┌──
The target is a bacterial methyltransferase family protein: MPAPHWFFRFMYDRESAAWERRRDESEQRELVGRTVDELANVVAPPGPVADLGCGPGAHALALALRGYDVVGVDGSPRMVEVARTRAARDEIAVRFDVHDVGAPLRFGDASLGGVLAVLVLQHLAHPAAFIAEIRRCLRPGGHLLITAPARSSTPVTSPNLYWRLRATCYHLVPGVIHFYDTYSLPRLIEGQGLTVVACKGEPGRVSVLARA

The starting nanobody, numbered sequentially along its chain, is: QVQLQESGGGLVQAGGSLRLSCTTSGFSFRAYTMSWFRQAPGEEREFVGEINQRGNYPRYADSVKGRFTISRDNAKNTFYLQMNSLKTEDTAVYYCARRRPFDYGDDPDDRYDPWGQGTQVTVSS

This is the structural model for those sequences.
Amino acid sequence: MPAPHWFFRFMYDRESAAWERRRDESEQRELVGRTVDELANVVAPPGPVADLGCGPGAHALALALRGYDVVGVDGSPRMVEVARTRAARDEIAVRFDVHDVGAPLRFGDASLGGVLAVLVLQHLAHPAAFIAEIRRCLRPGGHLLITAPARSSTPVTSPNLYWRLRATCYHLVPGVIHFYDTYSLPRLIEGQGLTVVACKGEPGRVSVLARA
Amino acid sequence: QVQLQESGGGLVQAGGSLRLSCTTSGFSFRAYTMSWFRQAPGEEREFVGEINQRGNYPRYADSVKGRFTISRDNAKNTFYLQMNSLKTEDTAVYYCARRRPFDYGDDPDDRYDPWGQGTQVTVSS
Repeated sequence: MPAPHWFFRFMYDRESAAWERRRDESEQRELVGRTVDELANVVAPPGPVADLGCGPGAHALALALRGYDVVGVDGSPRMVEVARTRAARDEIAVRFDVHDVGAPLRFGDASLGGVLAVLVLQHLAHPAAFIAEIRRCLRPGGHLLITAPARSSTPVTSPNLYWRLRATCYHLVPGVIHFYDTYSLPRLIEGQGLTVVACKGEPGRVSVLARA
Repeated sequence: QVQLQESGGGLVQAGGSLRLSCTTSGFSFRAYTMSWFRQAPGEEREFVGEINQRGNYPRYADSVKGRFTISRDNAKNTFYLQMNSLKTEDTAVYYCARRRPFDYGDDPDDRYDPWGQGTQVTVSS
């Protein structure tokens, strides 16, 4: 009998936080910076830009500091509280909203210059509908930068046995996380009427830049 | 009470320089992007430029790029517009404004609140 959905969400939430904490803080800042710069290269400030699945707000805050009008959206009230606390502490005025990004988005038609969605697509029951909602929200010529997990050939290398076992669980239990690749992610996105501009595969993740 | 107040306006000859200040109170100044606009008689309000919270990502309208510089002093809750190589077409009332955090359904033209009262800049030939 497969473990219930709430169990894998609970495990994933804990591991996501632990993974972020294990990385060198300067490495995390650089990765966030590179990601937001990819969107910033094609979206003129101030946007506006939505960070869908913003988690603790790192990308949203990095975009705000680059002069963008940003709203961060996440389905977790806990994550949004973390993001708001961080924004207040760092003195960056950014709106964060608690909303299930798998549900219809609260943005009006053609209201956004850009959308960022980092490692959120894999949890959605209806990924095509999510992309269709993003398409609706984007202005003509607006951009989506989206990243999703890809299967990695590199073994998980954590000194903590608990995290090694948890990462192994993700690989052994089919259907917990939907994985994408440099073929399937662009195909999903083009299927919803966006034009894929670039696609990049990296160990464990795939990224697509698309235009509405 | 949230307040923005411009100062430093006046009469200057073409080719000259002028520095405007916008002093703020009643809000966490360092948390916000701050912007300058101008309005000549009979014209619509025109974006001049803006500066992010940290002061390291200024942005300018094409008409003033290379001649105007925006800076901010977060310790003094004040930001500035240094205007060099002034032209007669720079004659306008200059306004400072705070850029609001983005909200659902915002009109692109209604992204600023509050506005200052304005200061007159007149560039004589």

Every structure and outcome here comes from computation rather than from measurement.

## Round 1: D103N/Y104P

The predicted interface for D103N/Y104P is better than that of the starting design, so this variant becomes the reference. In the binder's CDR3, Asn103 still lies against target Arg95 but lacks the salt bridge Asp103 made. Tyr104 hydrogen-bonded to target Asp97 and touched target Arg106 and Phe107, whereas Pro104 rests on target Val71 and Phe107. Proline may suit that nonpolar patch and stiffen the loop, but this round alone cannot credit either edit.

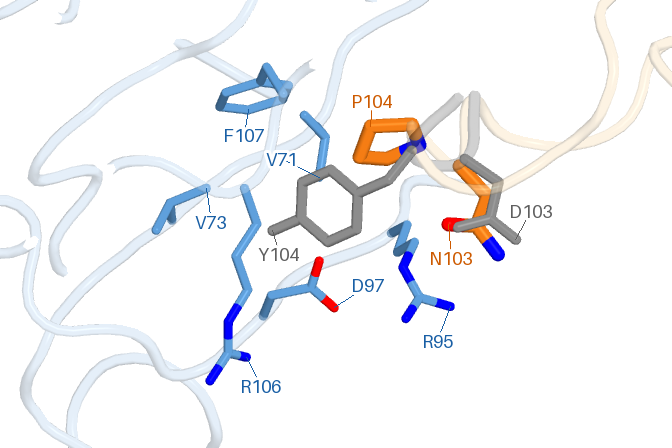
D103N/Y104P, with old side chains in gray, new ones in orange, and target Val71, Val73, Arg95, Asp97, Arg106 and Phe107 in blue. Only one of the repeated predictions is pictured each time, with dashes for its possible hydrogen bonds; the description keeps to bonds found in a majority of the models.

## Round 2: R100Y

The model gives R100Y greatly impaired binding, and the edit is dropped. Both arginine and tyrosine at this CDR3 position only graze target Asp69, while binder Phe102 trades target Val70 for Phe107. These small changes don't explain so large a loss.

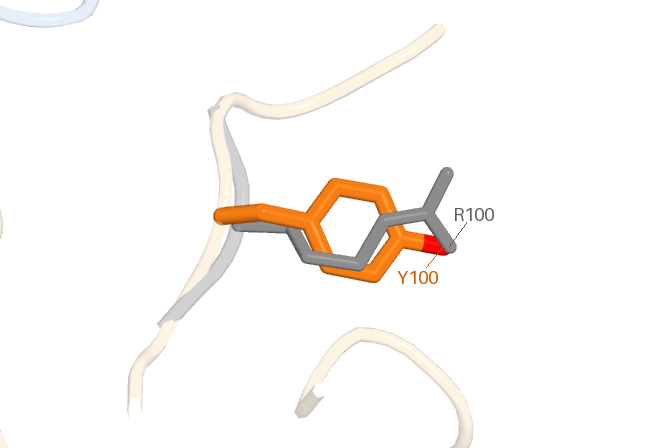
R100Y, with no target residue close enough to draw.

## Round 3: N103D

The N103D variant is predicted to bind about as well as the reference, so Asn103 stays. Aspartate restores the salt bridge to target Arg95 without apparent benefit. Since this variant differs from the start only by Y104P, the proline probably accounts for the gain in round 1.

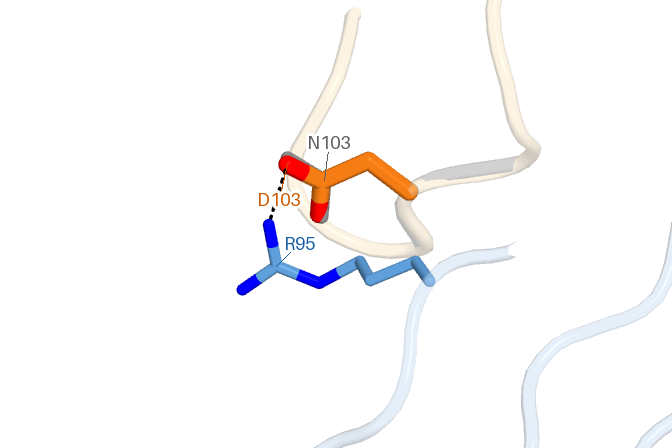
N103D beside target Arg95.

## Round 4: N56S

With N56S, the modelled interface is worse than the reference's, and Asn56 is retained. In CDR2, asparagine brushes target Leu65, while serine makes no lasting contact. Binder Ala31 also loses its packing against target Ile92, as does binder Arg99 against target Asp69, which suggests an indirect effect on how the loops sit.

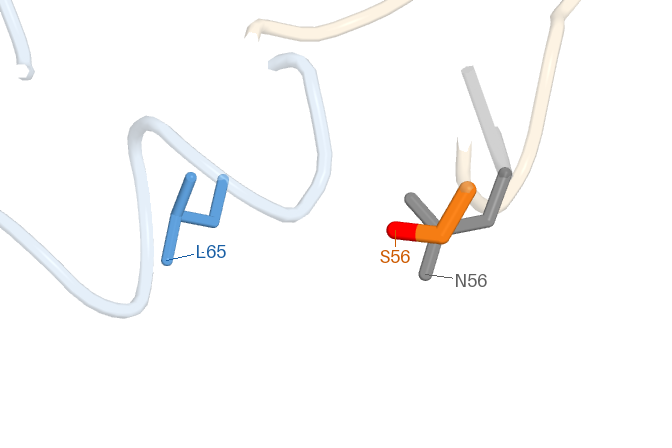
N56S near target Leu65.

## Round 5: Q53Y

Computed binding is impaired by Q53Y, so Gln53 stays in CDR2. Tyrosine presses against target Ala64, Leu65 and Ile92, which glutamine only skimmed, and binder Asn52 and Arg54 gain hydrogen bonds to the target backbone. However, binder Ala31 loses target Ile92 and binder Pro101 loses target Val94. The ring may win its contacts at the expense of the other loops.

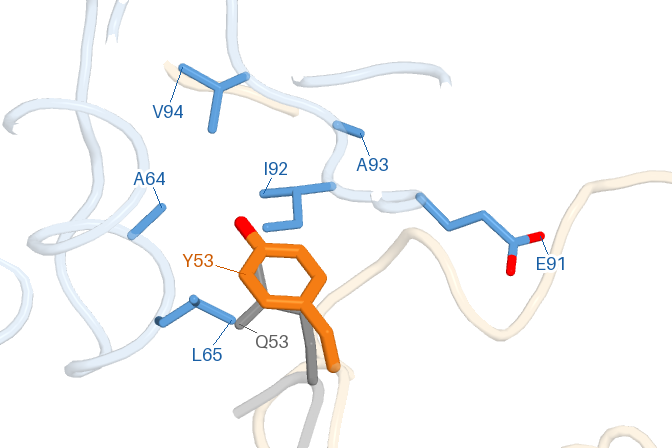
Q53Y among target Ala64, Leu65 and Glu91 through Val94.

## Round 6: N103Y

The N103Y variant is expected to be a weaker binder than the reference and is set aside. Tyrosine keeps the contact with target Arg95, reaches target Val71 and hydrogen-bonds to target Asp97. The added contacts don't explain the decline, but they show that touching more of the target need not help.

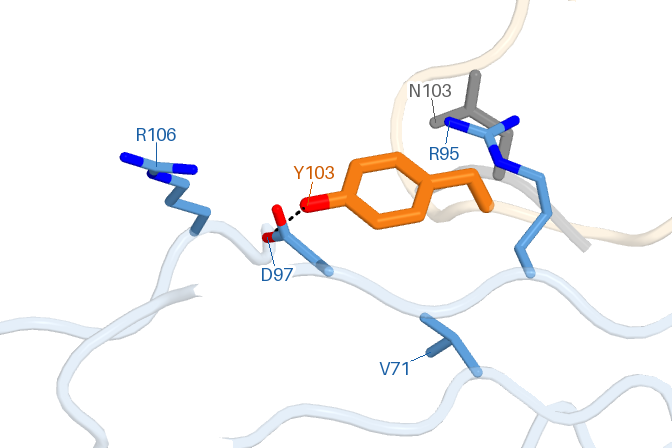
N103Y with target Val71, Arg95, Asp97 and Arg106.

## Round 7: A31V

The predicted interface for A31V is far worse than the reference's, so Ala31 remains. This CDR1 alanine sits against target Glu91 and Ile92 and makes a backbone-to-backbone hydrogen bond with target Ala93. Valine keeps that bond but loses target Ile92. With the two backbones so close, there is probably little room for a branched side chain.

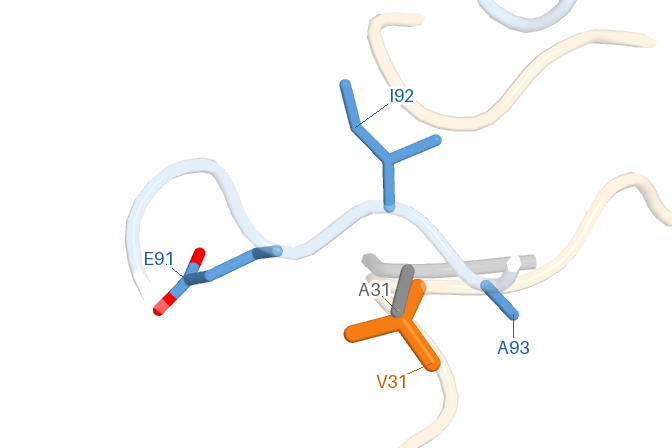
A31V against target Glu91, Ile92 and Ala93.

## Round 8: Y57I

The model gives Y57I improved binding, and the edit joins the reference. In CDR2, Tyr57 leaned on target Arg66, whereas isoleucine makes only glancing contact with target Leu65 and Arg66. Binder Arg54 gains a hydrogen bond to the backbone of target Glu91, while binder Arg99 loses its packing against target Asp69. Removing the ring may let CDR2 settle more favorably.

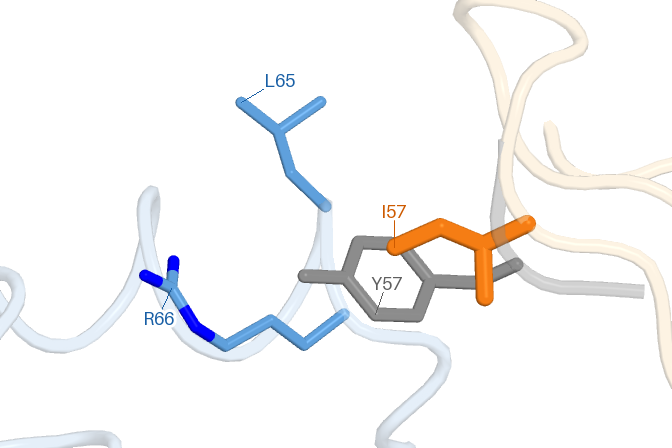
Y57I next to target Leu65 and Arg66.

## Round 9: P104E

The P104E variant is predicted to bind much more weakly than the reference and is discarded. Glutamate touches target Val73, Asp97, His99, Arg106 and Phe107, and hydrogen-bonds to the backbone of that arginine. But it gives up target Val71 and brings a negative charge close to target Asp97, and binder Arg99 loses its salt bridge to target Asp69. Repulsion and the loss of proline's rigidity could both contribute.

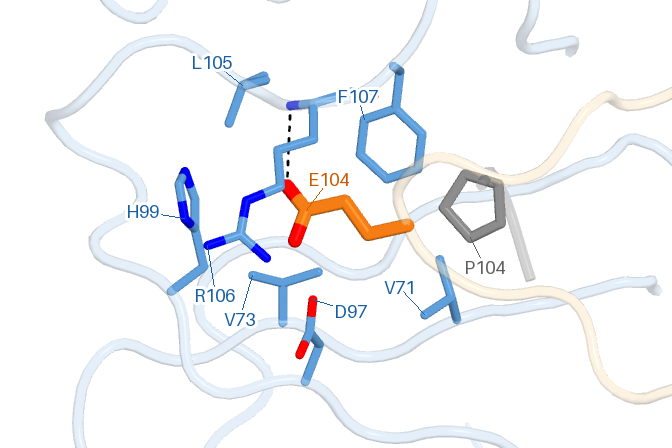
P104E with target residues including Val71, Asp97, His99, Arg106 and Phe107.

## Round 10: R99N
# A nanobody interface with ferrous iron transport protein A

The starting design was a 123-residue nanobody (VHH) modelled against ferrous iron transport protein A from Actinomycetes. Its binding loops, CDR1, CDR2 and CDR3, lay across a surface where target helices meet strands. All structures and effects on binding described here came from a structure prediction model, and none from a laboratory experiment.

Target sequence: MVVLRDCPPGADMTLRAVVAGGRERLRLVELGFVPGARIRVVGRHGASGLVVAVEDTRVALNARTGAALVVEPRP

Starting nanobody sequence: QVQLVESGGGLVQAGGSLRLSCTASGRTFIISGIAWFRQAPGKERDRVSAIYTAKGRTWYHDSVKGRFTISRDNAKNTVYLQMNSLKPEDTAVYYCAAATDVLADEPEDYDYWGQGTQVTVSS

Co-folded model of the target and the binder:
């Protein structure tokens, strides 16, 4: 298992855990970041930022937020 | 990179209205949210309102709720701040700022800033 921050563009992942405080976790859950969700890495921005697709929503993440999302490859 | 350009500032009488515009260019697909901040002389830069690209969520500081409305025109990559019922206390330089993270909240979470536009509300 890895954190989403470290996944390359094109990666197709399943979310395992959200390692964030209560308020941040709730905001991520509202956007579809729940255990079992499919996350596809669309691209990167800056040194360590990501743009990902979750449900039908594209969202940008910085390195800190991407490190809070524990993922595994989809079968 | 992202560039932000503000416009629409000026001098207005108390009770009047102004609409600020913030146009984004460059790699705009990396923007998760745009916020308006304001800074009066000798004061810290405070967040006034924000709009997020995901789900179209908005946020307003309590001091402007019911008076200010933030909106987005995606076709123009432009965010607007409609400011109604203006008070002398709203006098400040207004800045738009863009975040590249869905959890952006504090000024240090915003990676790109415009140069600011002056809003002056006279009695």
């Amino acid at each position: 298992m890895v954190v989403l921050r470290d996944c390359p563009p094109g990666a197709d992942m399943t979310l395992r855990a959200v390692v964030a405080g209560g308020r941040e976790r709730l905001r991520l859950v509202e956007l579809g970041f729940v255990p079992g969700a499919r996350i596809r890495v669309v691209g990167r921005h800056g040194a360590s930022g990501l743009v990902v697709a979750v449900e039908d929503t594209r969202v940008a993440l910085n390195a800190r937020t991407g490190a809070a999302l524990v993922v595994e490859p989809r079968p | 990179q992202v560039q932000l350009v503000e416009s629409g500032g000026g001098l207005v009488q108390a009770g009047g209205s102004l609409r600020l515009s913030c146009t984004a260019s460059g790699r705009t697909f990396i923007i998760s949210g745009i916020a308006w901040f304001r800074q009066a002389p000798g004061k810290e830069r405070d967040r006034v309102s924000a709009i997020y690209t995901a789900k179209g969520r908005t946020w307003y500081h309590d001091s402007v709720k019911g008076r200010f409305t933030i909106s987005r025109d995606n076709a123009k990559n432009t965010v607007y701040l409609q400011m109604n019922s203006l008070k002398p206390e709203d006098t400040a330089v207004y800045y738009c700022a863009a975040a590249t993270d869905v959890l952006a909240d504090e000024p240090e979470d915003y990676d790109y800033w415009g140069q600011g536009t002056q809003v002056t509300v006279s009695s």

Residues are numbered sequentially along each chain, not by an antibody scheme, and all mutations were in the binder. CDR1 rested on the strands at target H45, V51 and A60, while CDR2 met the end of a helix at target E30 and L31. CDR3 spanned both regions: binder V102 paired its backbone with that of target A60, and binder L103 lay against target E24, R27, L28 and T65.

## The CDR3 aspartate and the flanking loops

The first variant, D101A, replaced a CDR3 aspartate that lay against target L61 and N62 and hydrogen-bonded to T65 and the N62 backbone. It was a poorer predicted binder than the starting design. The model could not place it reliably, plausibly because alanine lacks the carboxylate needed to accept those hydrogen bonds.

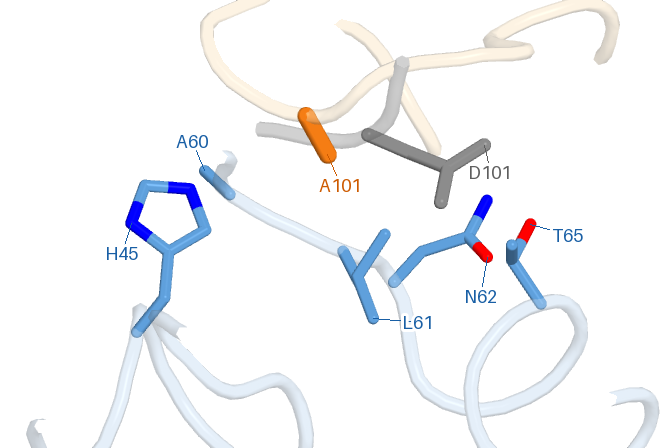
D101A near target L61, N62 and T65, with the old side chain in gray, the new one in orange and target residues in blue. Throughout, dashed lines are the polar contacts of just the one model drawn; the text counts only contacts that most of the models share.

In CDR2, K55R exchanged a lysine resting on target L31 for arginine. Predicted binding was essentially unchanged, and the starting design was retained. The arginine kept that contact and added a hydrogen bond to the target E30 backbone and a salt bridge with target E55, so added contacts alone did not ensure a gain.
└──
Your instructions = Pull every line holding "near" out of the records.

Exercise result =
N56S near target Leu65.
D101A near target L61, N62 and T65, with the old side chain in gray, the new one in orange and target residues in blue. Throughout, dashed lines are the polar contacts of just the one model drawn; the text counts only contacts that most of the models share.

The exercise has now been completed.